Moutarde, grains et autres chicots

Publié le 16-06-2022

de Alberto Brigato

La semaine dernière, j'ai fait de la moutarde. Ici au Brésil, nous avons un pot plein de grains de moutarde, immobile qui me regarde et me taquine et, comme je ne suis pas une personne pour laquelle on prie, j'ai décidé de faire quelque chose, d'apprendre quelque chose de nouveau et surtout d'expérimenter moi-même en cuisine, après tout ce n'est qu'une sauce comme une autre.

Mais non, la moutarde porte en elle toute une aura de mystère et de curiosité, cette phrase lapidaire et en même temps stimulante de Jésus - "si seulement tu avais la foi comme un grain de moutarde" - enrichit ce grain insignifiant d'une attente presque religieuse et, franchement, même une petite envie saine. Lui, si petit qu'il devient la plus grande des plantes du jardin, devient un lieu pour construire un nid, un lieu de repos et de repos.

Chargée de cette attente et de l'impatience qui me distingue, je mange une cuillère à café de ces graines, telles quelles, sèches... évidemment elles n'y connaissent rien et une s'est coincée dans mes dents, entre les deux ponts et s'est coincée, donner de l'ennui toute la journée. Cela gênait les dents dans lesquelles il s'était glissé, la langue qui claquait toujours et toute la bouche qui en souffrait. C'était juste là, comme mille autres choses dans ma et notre vie de fraternité, qui se glissent de tout petits bouts entre nous, dans nos relations, qui se coincent et il n'y a pas de brosse à dents qui puisse les enlever.
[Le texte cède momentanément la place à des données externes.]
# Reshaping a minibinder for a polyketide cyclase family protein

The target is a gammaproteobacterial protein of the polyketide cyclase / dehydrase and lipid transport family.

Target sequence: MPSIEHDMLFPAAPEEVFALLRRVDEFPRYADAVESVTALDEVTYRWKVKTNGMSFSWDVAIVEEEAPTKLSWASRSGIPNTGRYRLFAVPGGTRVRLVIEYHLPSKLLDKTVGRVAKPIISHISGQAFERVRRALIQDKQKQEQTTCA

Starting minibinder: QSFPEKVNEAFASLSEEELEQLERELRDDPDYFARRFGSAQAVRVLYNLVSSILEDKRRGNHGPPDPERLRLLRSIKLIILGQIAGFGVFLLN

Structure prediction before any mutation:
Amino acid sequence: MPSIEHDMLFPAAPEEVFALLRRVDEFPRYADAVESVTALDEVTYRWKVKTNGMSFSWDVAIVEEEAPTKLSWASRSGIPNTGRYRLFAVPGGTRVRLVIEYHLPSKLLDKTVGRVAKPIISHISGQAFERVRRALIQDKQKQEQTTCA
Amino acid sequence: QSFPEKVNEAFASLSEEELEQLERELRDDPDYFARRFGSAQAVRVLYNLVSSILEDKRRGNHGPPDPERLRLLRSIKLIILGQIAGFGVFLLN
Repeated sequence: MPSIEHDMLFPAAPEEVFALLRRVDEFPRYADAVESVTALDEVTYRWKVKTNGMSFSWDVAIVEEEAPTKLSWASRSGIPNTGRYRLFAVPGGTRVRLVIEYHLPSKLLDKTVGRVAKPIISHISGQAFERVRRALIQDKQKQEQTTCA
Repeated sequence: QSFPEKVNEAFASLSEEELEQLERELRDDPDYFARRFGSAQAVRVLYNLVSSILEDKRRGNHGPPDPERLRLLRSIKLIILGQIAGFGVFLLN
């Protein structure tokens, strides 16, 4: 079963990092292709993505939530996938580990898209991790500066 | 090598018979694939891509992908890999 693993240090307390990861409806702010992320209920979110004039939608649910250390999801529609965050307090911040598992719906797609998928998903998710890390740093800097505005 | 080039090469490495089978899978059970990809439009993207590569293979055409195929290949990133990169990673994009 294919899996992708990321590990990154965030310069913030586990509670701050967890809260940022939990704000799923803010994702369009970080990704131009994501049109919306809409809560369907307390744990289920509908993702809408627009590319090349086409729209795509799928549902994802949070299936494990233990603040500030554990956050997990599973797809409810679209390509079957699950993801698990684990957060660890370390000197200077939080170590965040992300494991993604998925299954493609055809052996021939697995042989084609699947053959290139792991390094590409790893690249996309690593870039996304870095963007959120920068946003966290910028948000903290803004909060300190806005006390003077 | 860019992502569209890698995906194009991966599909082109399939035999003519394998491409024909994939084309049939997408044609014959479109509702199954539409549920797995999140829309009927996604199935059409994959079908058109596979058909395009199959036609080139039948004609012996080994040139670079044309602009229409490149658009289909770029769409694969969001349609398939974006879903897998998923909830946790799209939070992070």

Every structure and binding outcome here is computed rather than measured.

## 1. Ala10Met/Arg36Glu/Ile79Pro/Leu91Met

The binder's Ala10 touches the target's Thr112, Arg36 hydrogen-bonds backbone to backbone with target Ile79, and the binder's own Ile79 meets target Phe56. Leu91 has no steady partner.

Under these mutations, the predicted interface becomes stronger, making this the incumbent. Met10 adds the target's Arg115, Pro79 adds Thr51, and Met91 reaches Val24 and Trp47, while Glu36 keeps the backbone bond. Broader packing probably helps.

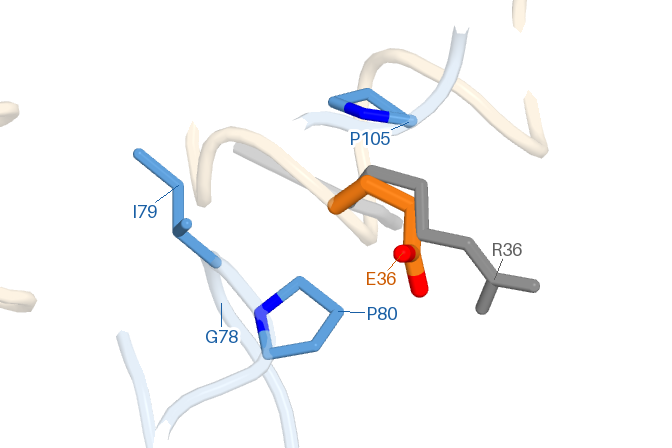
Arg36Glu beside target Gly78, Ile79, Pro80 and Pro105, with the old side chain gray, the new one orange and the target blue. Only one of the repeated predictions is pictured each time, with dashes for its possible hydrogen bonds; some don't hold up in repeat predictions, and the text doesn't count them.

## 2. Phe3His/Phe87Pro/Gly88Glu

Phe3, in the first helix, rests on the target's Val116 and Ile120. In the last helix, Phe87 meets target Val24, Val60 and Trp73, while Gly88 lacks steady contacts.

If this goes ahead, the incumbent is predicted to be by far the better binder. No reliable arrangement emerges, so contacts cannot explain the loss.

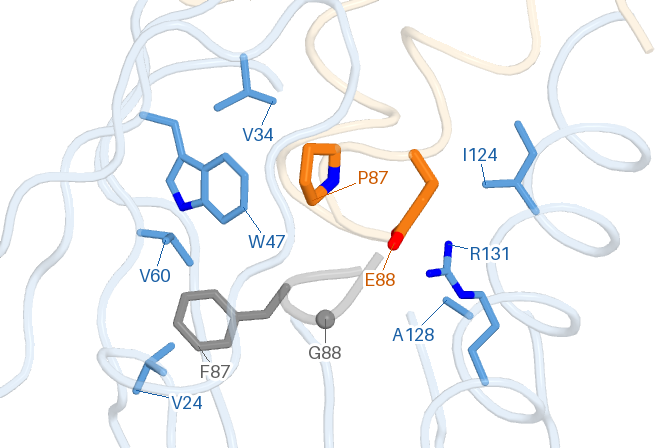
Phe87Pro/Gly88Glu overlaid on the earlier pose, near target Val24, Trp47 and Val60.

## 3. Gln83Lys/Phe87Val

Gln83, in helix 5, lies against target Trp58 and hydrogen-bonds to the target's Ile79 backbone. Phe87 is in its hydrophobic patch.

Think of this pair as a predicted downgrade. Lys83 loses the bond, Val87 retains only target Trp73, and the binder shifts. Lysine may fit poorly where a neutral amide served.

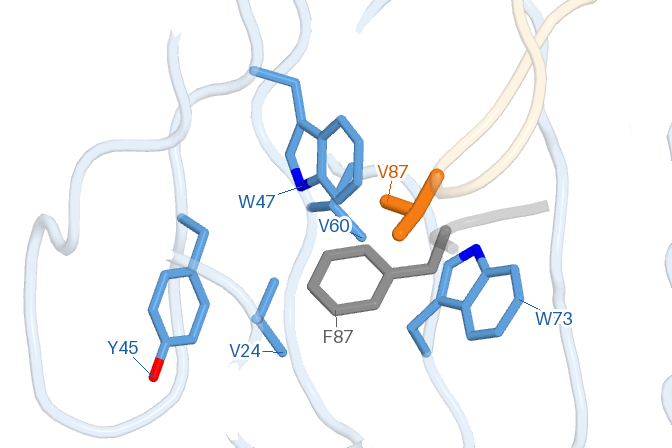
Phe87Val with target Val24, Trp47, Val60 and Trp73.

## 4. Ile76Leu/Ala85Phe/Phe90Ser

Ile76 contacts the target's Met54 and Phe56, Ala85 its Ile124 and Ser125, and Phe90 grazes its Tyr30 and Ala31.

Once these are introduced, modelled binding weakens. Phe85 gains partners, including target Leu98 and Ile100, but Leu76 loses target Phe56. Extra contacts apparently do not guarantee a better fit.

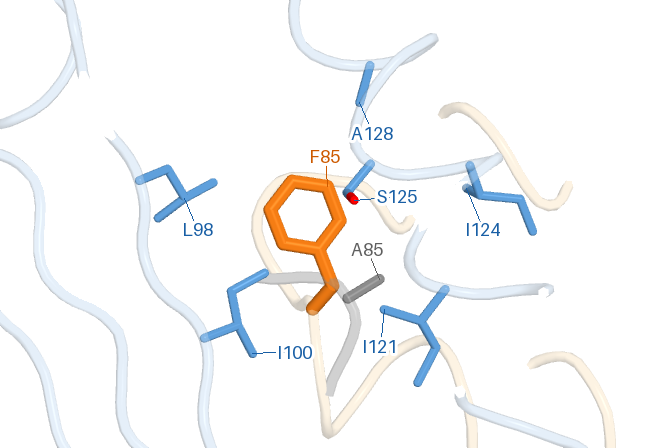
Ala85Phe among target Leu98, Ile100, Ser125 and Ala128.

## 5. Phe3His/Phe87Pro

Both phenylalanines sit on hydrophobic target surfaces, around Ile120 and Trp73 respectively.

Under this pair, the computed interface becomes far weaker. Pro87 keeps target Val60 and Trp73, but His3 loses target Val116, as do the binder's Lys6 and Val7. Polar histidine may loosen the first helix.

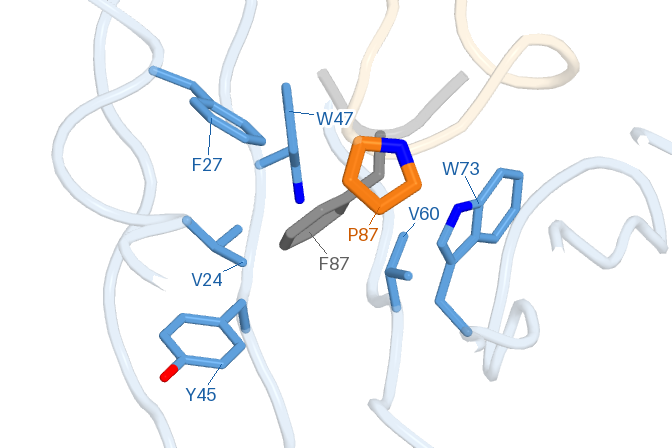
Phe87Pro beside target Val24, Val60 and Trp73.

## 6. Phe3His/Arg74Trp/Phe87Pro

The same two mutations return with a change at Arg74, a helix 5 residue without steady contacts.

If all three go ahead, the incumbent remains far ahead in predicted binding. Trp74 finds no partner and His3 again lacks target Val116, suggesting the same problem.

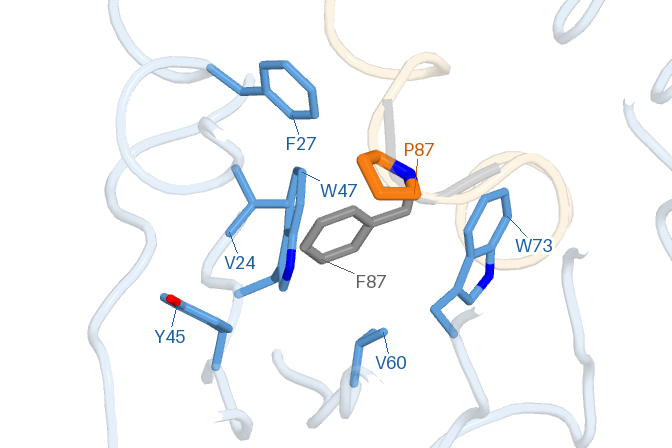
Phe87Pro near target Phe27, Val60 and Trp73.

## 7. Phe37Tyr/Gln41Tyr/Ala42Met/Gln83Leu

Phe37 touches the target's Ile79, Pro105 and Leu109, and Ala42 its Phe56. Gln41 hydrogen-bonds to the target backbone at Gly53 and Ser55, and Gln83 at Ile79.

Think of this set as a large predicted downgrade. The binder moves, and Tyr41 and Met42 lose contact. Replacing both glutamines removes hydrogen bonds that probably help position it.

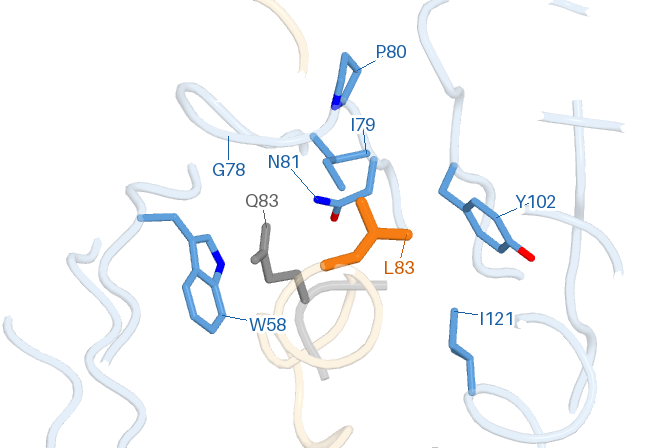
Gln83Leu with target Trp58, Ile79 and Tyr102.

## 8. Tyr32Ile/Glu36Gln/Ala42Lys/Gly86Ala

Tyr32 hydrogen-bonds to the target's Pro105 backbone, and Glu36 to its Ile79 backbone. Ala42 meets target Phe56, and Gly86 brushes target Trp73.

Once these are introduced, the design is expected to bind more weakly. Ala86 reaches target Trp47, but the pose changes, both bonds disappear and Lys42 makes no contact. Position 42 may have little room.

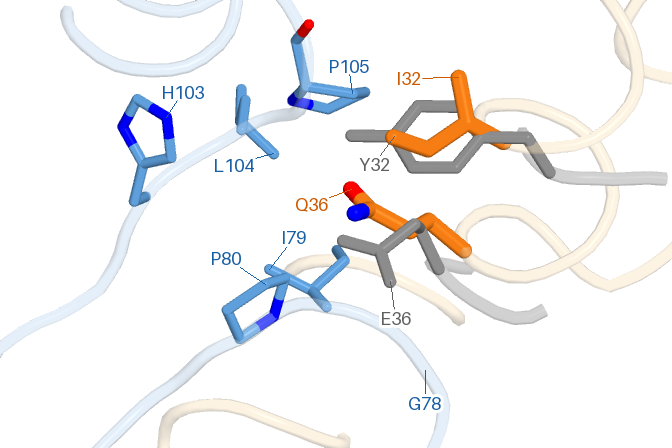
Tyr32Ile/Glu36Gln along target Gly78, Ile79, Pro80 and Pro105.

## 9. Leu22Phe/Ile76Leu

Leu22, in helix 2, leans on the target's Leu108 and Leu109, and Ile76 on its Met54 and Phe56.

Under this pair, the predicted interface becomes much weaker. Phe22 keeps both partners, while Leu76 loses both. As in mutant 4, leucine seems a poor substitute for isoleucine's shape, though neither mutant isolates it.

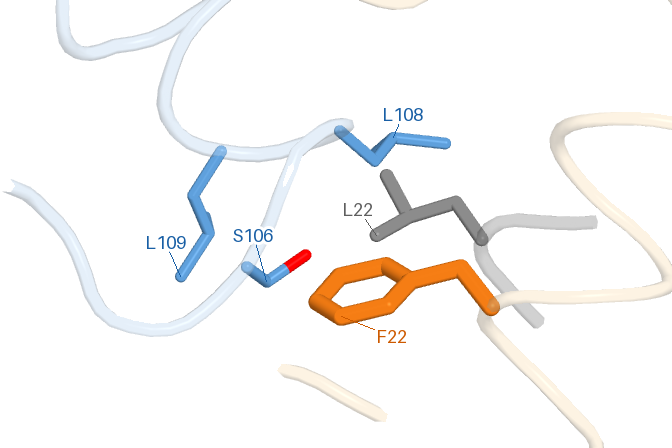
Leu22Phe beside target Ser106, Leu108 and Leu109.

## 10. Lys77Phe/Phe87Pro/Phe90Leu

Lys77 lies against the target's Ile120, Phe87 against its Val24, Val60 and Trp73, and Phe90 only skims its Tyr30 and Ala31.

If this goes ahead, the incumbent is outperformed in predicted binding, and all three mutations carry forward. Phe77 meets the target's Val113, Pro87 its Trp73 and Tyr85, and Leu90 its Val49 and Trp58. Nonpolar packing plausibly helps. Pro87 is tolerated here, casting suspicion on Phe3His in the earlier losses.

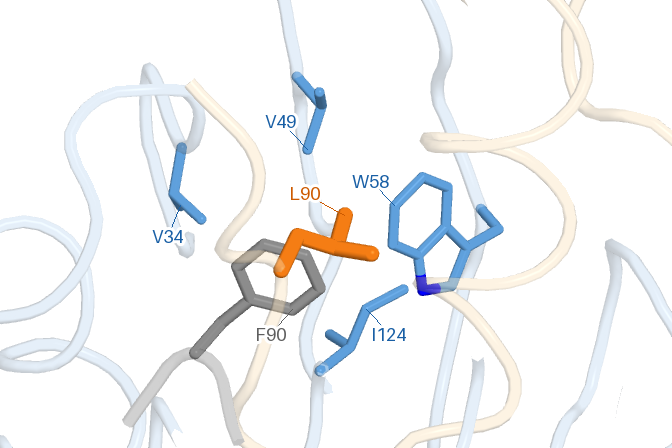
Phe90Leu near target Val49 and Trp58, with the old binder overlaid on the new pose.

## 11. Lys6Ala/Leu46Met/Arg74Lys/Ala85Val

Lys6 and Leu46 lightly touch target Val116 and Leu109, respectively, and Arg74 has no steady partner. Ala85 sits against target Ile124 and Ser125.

Recette de la moutarde : faire tremper les grains dans du vinaigre et attendre 12 heures

Je le fais et le lendemain matin ceux-ci avaient explosé, dans le vrai sens du terme, gonflés et débordants, ils sont même sortis du bocal et se sont éparpillés sur le comptoir de la cuisine, ils sont revenus vivants et ont retrouvé leur vraie saveur.

Je pense que c'est pareil pour nos céréales, il ne faut pas faire saigner nos gencives avec des cure-pipes : c'est au fond la solution la plus simple. Il faut se plonger dans le vinaigre, celui qui cicatrise les blessures, justement parce qu'il les fait un peu brûler, ce vinaigre qui donne du goût à notre vie, à notre triste salade, qui autrement n'aurait aucun goût. Vinaigre qui nous réveille, qui ravive ceux qui se sont évanouis, accentue les sens, nous ramène à être plein, gonflé et débordant, chacun pris individuellement ou avec les autres, vinaigre qui nous rappelle qui nous étions avant de nous dessécher. Et puis il faut attendre, dans le silence d'une, cent, mille fois, dans lequel on voudrait faire la moutarde IMMÉDIATEMENT ; il faut attendre, comme les disciples du Cénacle, dans la prière qui remplit et fond, accompagnés de Marie qui console et certainement cuisine. Puis salez, sucrez, huilez et mixez le tout.

Ce pot plein de graines n'était pas encore de la moutarde, elles étaient belles, savoureuses, pleines d'une vie retrouvée, mais elles restaient des graines très simples. Il faut tout hacher, mixer, passer dans les lames, se faire couper et laisser s'écouler le jus. Faire ressortir le goût de la vie que nous avons à l'intérieur, homogénéiser le tout à l'aide de l'huile, notre prière continue, le partage, les dispositifs humains qui rendent la vie en fraternité agréable, désireuse d'être vécue, qu'elle me fasse du bien et qu'il me fait du bien avec les autres, parce que je l'ai choisi et que je le choisis tous les jours.

Je suis cette graine, je choisis de passer par le mixeur, non par masochisme, ou parce que j'aspire au martyre, mais parce que c'est seulement ainsi que j'en sors et sors la moutarde, sucrée et salée à la fois, aigre et épicée, elle devient ma seule vraie vie possible, utilisée pour ajouter un peu de saveur au temps que nous avons devant nous, ensemble.